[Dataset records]

====

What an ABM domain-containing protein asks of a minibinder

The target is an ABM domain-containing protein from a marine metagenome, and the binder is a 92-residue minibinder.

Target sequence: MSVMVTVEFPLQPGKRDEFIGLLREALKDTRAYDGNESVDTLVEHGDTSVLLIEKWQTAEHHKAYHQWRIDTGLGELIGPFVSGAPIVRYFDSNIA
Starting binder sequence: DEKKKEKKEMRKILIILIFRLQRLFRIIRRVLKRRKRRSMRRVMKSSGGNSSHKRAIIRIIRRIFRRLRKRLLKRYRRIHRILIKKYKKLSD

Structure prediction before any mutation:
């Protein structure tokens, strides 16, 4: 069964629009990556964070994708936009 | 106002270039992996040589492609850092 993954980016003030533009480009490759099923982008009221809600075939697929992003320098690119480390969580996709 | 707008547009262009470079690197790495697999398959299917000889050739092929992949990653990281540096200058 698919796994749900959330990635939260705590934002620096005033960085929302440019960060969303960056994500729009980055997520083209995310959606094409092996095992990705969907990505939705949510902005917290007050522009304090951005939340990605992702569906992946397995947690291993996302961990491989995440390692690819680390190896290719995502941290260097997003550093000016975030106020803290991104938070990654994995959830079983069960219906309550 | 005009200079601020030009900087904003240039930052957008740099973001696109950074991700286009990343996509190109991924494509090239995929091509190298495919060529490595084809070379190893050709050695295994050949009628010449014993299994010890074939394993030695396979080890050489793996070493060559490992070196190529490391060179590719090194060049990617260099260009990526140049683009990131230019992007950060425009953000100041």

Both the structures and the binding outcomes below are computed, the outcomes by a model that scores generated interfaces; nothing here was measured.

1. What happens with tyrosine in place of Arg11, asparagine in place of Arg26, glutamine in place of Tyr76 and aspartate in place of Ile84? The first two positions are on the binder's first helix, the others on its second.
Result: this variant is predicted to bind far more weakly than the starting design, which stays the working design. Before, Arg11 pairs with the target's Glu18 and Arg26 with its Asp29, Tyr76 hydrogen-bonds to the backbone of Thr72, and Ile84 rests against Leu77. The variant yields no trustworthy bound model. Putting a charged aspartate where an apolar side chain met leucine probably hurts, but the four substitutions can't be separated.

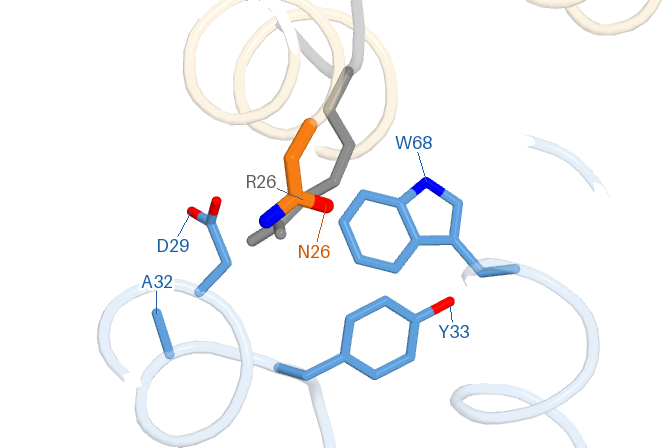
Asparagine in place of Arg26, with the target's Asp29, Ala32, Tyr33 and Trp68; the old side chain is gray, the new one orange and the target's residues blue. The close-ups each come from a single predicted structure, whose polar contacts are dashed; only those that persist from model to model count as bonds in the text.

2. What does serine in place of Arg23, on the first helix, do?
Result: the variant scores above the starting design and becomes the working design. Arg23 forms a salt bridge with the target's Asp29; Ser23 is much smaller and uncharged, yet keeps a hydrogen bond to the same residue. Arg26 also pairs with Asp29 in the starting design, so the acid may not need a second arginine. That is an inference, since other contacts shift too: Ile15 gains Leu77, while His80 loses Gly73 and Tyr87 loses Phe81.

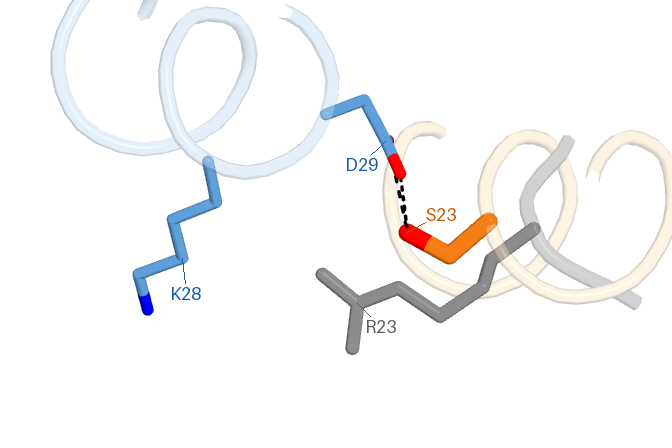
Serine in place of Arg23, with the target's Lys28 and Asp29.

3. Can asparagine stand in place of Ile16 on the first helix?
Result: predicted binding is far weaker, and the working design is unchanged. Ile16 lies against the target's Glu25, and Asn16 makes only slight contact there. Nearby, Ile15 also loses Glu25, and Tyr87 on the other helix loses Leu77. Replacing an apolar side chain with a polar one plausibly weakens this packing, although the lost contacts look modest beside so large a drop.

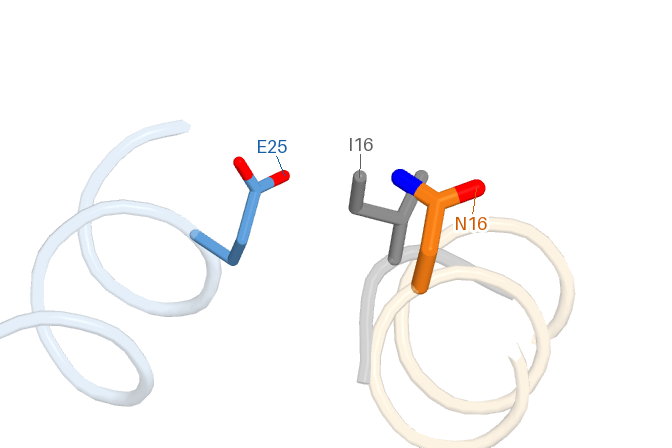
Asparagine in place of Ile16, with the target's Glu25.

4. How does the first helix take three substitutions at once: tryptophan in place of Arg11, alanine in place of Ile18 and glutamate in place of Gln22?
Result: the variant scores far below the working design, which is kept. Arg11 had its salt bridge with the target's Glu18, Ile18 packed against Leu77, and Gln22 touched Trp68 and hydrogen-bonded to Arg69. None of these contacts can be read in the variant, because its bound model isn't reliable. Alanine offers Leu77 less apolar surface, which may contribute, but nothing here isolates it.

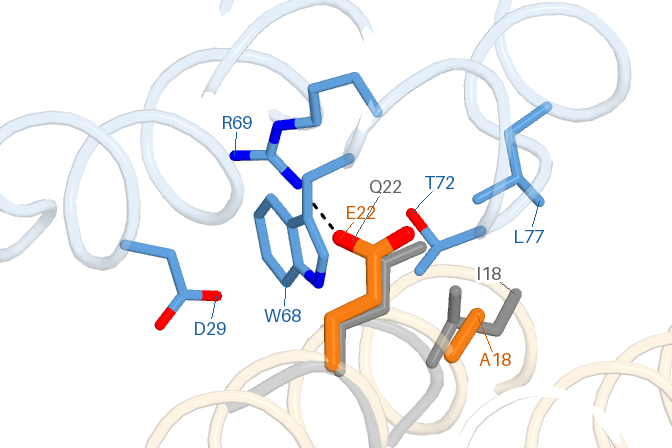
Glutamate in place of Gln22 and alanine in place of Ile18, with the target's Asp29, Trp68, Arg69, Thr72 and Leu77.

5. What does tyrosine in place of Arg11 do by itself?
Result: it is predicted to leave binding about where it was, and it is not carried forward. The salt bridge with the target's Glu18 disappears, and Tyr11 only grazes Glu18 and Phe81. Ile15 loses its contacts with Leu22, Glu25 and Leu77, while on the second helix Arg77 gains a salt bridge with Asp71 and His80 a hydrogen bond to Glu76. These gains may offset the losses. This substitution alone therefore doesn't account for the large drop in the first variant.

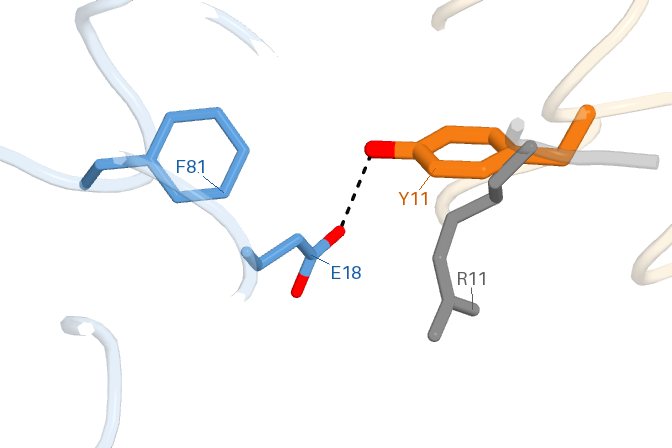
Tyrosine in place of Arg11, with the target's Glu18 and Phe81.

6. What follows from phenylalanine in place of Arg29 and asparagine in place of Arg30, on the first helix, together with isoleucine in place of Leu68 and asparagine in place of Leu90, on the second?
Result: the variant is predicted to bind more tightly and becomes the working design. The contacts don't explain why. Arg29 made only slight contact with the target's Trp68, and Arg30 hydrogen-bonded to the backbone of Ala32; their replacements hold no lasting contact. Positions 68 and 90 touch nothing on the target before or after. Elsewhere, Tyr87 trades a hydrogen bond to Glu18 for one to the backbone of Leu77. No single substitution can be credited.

====

Problem statement → When you copy the records above, keep every word exact but leave out the pictures.

Answer →
What an ABM domain-containing protein asks of a minibinder

The target is an ABM domain-containing protein from a marine metagenome, and the binder is a 92-residue minibinder.

Target sequence: MSVMVTVEFPLQPGKRDEFIGLLREALKDTRAYDGNESVDTLVEHGDTSVLLIEKWQTAEHHKAYHQWRIDTGLGELIGPFVSGAPIVRYFDSNIA
Starting binder sequence: DEKKKEKKEMRKILIILIFRLQRLFRIIRRVLKRRKRRSMRRVMKSSGGNSSHKRAIIRIIRRIFRRLRKRLLKRYRRIHRILIKKYKKLSD

Structure prediction before any mutation:
């Protein structure tokens, strides 16, 4: 069964629009990556964070994708936009 | 106002270039992996040589492609850092 993954980016003030533009480009490759099923982008009221809600075939697929992003320098690119480390969580996709 | 707008547009262009470079690197790495697999398959299917000889050739092929992949990653990281540096200058 698919796994749900959330990635939260705590934002620096005033960085929302440019960060969303960056994500729009980055997520083209995310959606094409092996095992990705969907990505939705949510902005917290007050522009304090951005939340990605992702569906992946397995947690291993996302961990491989995440390692690819680390190896290719995502941290260097997003550093000016975030106020803290991104938070990654994995959830079983069960219906309550 | 005009200079601020030009900087904003240039930052957008740099973001696109950074991700286009990343996509190109991924494509090239995929091509190298495919060529490595084809070379190893050709050695295994050949009628010449014993299994010890074939394993030695396979080890050489793996070493060559490992070196190529490391060179590719090194060049990617260099260009990526140049683009990131230019992007950060425009953000100041």

Both the structures and the binding outcomes below are computed, the outcomes by a model that scores generated interfaces; nothing here was measured.

1. What happens with tyrosine in place of Arg11, asparagine in place of Arg26, glutamine in place of Tyr76 and aspartate in place of Ile84? The first two positions are on the binder's first helix, the others on its second.
Result: this variant is predicted to bind far more weakly than the starting design, which stays the working design. Before, Arg11 pairs with the target's Glu18 and Arg26 with its Asp29, Tyr76 hydrogen-bonds to the backbone of Thr72, and Ile84 rests against Leu77. The variant yields no trustworthy bound model. Putting a charged aspartate where an apolar side chain met leucine probably hurts, but the four substitutions can't be separated.

Asparagine in place of Arg26, with the target's Asp29, Ala32, Tyr33 and Trp68; the old side chain is gray, the new one orange and the target's residues blue. The close-ups each come from a single predicted structure, whose polar contacts are dashed; only those that persist from model to model count as bonds in the text.

2. What does serine in place of Arg23, on the first helix, do?
Result: the variant scores above the starting design and becomes the working design. Arg23 forms a salt bridge with the target's Asp29; Ser23 is much smaller and uncharged, yet keeps a hydrogen bond to the same residue. Arg26 also pairs with Asp29 in the starting design, so the acid may not need a second arginine. That is an inference, since other contacts shift too: Ile15 gains Leu77, while His80 loses Gly73 and Tyr87 loses Phe81.

Serine in place of Arg23, with the target's Lys28 and Asp29.

3. Can asparagine stand in place of Ile16 on the first helix?
Result: predicted binding is far weaker, and the working design is unchanged. Ile16 lies against the target's Glu25, and Asn16 makes only slight contact there. Nearby, Ile15 also loses Glu25, and Tyr87 on the other helix loses Leu77. Replacing an apolar side chain with a polar one plausibly weakens this packing, although the lost contacts look modest beside so large a drop.

Asparagine in place of Ile16, with the target's Glu25.

4. How does the first helix take three substitutions at once: tryptophan in place of Arg11, alanine in place of Ile18 and glutamate in place of Gln22?
Result: the variant scores far below the working design, which is kept. Arg11 had its salt bridge with the target's Glu18, Ile18 packed against Leu77, and Gln22 touched Trp68 and hydrogen-bonded to Arg69. None of these contacts can be read in the variant, because its bound model isn't reliable. Alanine offers Leu77 less apolar surface, which may contribute, but nothing here isolates it.

Glutamate in place of Gln22 and alanine in place of Ile18, with the target's Asp29, Trp68, Arg69, Thr72 and Leu77.

5. What does tyrosine in place of Arg11 do by itself?
Result: it is predicted to leave binding about where it was, and it is not carried forward. The salt bridge with the target's Glu18 disappears, and Tyr11 only grazes Glu18 and Phe81. Ile15 loses its contacts with Leu22, Glu25 and Leu77, while on the second helix Arg77 gains a salt bridge with Asp71 and His80 a hydrogen bond to Glu76. These gains may offset the losses. This substitution alone therefore doesn't account for the large drop in the first variant.

Tyrosine in place of Arg11, with the target's Glu18 and Phe81.

6. What follows from phenylalanine in place of Arg29 and asparagine in place of Arg30, on the first helix, together with isoleucine in place of Leu68 and asparagine in place of Leu90, on the second?
Result: the variant is predicted to bind more tightly and becomes the working design. The contacts don't explain why. Arg29 made only slight contact with the target's Trp68, and Arg30 hydrogen-bonded to the backbone of Ala32; their replacements hold no lasting contact. Positions 68 and 90 touch nothing on the target before or after. Elsewhere, Tyr87 trades a hydrogen bond to Glu18 for one to the backbone of Leu77. No single substitution can be credited.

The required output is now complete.